Exercise directions →
Search the listing below for lines containing the string "binding". Reply with their count only.

Material supplied →

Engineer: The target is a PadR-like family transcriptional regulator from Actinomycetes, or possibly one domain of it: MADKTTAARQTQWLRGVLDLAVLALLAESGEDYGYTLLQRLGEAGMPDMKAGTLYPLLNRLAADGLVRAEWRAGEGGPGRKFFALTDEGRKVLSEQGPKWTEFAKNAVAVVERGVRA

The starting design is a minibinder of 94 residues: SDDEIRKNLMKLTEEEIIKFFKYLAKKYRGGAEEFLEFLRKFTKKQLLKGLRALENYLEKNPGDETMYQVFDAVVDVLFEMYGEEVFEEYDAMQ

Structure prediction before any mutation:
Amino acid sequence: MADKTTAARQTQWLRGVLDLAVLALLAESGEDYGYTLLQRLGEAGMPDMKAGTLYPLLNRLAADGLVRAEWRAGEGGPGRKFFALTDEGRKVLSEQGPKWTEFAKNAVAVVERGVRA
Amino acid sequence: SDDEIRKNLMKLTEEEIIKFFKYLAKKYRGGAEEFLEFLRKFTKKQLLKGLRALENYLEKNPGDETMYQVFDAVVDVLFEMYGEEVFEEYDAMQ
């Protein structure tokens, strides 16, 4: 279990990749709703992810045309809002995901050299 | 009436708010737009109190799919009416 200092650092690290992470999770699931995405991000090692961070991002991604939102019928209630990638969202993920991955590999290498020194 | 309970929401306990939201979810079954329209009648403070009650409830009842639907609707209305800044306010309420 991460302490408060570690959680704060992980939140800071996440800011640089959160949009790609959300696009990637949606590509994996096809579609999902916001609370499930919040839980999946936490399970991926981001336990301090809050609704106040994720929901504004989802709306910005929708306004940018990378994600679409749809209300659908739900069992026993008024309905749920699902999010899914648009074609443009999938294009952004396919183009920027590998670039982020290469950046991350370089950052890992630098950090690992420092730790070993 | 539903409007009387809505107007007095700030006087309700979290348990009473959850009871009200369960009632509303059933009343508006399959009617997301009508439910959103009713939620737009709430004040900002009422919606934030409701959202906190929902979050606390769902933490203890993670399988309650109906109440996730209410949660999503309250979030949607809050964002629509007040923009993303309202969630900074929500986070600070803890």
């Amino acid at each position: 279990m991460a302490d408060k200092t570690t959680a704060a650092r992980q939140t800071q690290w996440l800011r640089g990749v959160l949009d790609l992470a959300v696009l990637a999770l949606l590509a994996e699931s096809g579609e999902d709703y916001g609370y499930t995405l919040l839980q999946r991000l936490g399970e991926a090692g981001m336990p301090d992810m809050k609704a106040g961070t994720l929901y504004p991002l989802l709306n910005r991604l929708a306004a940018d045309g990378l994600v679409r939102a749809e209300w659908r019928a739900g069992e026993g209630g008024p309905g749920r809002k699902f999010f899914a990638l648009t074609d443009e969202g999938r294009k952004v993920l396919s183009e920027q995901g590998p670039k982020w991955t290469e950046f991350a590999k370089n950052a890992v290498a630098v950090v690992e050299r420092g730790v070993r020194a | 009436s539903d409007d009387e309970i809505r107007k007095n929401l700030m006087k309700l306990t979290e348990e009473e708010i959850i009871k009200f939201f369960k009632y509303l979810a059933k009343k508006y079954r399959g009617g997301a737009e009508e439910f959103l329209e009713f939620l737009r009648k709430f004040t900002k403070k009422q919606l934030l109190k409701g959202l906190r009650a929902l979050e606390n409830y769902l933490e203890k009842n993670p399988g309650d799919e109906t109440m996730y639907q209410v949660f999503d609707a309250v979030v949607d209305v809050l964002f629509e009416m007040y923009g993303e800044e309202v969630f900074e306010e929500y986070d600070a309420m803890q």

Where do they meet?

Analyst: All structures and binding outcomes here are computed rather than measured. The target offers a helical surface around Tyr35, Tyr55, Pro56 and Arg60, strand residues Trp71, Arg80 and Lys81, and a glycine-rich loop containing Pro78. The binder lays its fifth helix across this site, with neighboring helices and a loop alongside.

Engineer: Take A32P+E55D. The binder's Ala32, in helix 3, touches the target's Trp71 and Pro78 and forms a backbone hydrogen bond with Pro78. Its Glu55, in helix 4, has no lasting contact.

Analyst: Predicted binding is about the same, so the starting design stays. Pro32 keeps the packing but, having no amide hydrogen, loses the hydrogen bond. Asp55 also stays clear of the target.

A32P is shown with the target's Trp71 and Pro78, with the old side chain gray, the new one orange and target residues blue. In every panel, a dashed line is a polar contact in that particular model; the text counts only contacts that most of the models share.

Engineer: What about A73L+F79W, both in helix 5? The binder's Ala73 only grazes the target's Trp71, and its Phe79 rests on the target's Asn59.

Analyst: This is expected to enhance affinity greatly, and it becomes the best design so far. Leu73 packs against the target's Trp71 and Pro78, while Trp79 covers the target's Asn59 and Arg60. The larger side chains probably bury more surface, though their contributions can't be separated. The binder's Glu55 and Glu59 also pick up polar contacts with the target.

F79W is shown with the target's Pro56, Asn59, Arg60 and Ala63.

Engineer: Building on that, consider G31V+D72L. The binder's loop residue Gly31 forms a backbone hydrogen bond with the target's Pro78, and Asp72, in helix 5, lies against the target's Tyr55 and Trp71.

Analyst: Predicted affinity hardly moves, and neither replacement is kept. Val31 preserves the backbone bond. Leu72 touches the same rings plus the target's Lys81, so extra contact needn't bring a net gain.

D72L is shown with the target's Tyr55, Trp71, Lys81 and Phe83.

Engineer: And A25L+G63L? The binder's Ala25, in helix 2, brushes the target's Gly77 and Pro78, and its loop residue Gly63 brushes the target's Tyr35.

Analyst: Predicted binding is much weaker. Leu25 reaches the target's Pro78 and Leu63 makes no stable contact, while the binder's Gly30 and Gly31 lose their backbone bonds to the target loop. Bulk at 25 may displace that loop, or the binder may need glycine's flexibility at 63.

Response to the task →
3